Action item
Write out the entries below exactly. End with the line that contains "Computed backbone of".

Data for processing
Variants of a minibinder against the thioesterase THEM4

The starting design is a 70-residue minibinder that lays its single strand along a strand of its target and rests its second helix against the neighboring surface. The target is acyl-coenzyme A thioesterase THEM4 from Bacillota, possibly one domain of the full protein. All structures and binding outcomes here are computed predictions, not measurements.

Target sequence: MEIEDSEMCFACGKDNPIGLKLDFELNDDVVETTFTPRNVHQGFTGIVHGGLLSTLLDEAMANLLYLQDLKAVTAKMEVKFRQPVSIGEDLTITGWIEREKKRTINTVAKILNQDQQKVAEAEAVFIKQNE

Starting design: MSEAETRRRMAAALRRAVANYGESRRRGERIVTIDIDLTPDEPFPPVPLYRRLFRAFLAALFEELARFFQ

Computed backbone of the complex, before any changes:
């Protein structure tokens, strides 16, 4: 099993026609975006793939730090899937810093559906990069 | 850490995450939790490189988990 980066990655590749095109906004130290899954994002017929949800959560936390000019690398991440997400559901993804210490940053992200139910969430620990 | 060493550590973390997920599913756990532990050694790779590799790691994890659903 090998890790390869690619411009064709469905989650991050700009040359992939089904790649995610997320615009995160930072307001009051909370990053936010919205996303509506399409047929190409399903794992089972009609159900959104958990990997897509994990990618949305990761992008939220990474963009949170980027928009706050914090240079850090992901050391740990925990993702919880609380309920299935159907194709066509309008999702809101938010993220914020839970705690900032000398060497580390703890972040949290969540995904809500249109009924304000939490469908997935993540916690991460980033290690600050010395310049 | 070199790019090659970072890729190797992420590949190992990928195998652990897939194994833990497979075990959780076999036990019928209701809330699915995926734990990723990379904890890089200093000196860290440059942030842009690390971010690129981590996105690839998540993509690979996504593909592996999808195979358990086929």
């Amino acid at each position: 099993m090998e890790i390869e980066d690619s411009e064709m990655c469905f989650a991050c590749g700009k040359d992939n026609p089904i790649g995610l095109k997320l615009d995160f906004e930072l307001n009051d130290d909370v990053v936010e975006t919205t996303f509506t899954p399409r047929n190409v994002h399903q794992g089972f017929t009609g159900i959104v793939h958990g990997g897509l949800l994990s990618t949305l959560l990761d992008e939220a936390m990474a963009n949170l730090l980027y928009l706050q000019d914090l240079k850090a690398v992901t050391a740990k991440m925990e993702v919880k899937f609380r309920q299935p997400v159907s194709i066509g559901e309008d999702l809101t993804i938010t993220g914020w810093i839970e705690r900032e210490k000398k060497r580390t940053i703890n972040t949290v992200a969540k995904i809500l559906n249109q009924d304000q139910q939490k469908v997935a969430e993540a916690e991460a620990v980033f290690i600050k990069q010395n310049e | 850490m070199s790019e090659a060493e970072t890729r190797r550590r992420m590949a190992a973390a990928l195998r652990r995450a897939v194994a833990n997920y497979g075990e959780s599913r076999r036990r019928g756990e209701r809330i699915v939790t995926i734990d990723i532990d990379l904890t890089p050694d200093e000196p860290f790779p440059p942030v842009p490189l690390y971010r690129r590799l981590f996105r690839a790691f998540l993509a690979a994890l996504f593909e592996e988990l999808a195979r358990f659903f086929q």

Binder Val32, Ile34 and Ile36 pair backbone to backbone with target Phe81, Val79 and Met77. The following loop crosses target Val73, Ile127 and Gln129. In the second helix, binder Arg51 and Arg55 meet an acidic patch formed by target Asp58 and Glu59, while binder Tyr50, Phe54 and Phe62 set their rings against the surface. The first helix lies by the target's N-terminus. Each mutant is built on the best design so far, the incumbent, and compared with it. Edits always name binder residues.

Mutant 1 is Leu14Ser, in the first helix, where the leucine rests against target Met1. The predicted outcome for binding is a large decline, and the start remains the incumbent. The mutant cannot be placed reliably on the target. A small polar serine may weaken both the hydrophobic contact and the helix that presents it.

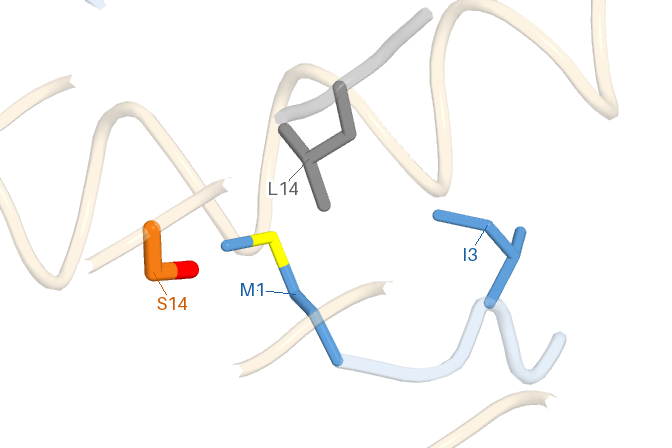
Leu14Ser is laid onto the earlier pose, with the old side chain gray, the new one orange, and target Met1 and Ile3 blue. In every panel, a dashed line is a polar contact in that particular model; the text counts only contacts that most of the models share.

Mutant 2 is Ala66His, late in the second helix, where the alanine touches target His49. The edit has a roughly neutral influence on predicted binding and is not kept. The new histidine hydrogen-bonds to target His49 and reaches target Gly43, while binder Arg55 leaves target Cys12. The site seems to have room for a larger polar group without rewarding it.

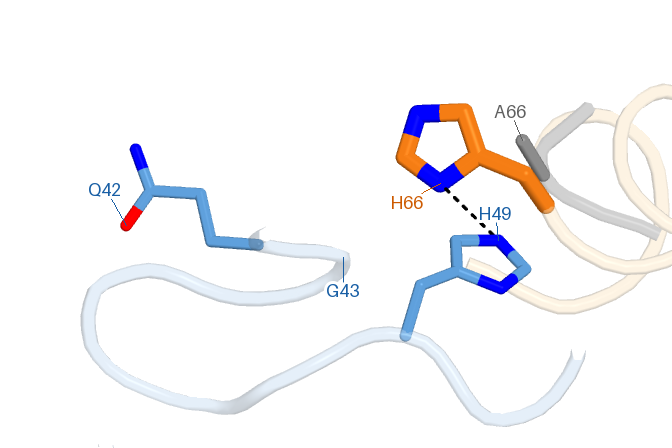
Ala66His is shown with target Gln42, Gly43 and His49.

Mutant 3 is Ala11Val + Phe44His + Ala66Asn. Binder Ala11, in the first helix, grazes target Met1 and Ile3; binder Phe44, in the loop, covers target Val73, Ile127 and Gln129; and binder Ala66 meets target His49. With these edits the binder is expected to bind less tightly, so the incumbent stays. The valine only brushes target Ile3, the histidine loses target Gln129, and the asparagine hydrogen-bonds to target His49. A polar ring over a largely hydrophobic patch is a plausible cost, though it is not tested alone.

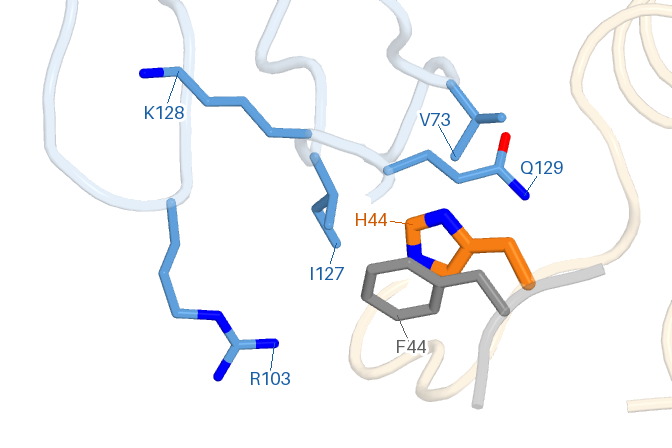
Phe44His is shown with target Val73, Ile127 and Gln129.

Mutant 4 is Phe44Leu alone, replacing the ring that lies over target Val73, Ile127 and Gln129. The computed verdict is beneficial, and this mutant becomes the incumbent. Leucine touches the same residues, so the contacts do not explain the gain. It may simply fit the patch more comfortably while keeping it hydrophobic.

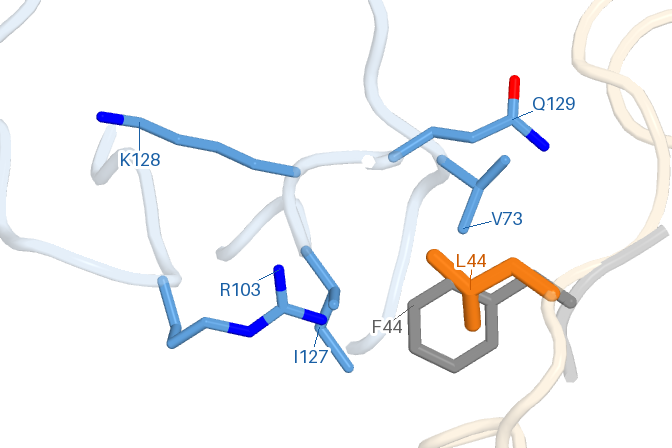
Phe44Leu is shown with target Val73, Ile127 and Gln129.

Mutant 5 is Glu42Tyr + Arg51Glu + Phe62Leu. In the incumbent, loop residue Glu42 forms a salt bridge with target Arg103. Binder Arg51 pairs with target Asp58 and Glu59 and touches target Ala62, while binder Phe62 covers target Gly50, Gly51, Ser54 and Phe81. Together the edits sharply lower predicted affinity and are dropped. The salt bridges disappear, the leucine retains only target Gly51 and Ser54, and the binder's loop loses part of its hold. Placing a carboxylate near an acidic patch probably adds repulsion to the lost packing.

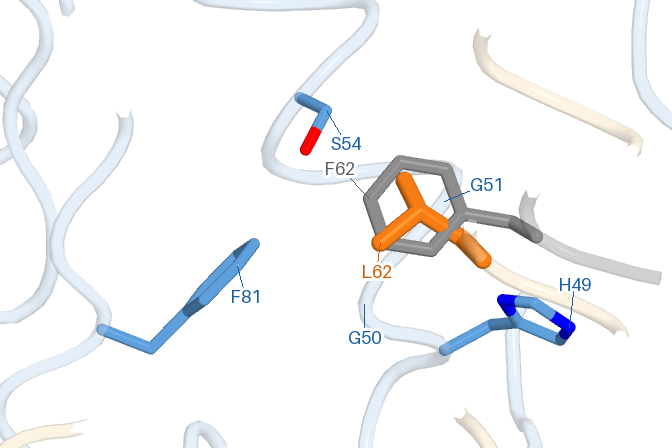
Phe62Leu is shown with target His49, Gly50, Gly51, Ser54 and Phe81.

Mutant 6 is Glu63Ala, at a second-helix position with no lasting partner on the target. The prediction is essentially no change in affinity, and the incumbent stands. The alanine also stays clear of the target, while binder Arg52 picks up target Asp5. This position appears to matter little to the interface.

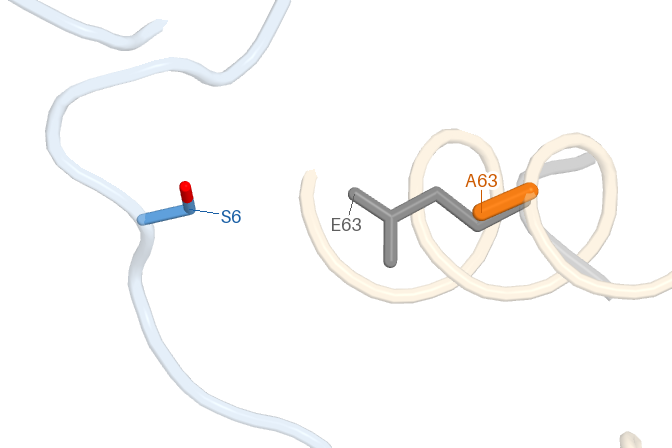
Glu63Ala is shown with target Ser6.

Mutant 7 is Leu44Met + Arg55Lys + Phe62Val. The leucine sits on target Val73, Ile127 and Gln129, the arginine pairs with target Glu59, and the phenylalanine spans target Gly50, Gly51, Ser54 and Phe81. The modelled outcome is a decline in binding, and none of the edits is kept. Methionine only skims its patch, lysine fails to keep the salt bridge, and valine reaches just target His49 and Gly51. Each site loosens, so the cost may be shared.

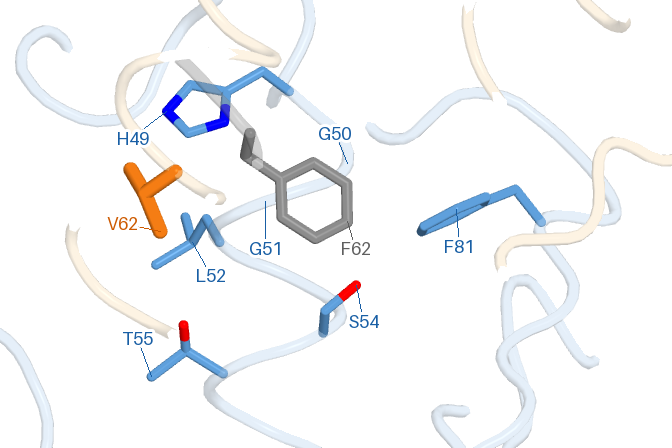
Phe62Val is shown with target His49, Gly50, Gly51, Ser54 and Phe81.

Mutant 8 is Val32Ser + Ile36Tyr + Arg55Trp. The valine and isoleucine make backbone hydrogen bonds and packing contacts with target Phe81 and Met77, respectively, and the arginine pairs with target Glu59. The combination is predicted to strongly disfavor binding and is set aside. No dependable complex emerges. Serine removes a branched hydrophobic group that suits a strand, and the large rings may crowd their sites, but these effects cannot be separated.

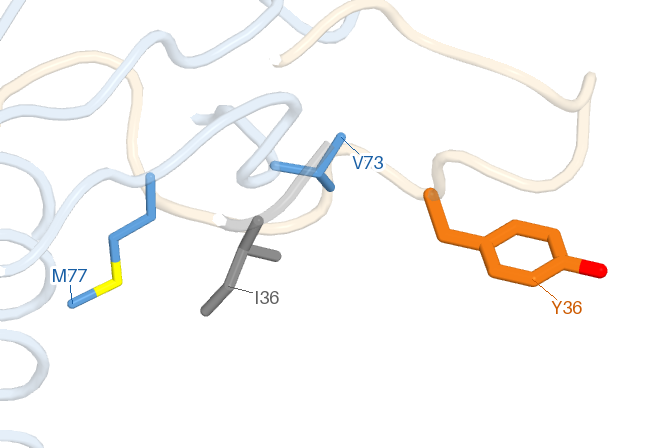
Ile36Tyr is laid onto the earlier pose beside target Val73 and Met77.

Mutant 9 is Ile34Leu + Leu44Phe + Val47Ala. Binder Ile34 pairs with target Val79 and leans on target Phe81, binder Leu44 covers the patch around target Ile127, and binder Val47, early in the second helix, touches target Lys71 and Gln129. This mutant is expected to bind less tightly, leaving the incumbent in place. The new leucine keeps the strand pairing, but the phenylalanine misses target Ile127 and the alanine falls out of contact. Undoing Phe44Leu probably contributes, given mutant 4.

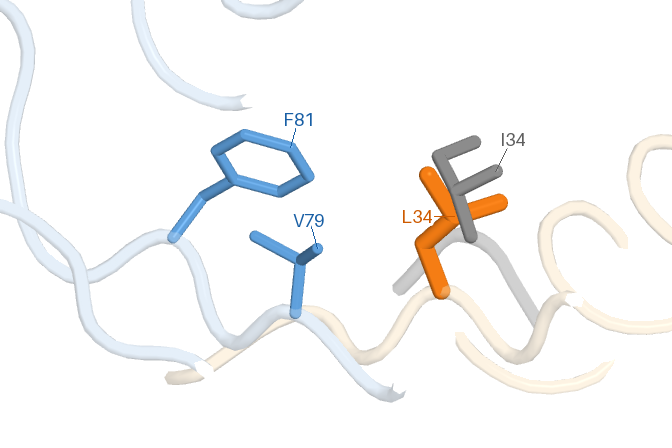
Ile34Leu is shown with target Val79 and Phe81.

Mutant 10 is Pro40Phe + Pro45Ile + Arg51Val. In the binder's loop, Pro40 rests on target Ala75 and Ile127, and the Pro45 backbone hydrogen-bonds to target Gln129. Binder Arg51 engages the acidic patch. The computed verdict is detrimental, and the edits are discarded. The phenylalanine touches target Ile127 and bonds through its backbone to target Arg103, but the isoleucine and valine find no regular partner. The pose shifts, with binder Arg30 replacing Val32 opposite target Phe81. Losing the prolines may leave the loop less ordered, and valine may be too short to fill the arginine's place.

Solution to the exercise
Variants of a minibinder against the thioesterase THEM4

The starting design is a 70-residue minibinder that lays its single strand along a strand of its target and rests its second helix against the neighboring surface. The target is acyl-coenzyme A thioesterase THEM4 from Bacillota, possibly one domain of the full protein. All structures and binding outcomes here are computed predictions, not measurements.

Target sequence: MEIEDSEMCFACGKDNPIGLKLDFELNDDVVETTFTPRNVHQGFTGIVHGGLLSTLLDEAMANLLYLQDLKAVTAKMEVKFRQPVSIGEDLTITGWIEREKKRTINTVAKILNQDQQKVAEAEAVFIKQNE

Starting design: MSEAETRRRMAAALRRAVANYGESRRRGERIVTIDIDLTPDEPFPPVPLYRRLFRAFLAALFEELARFFQ

Computed backbone of the complex, before any changes:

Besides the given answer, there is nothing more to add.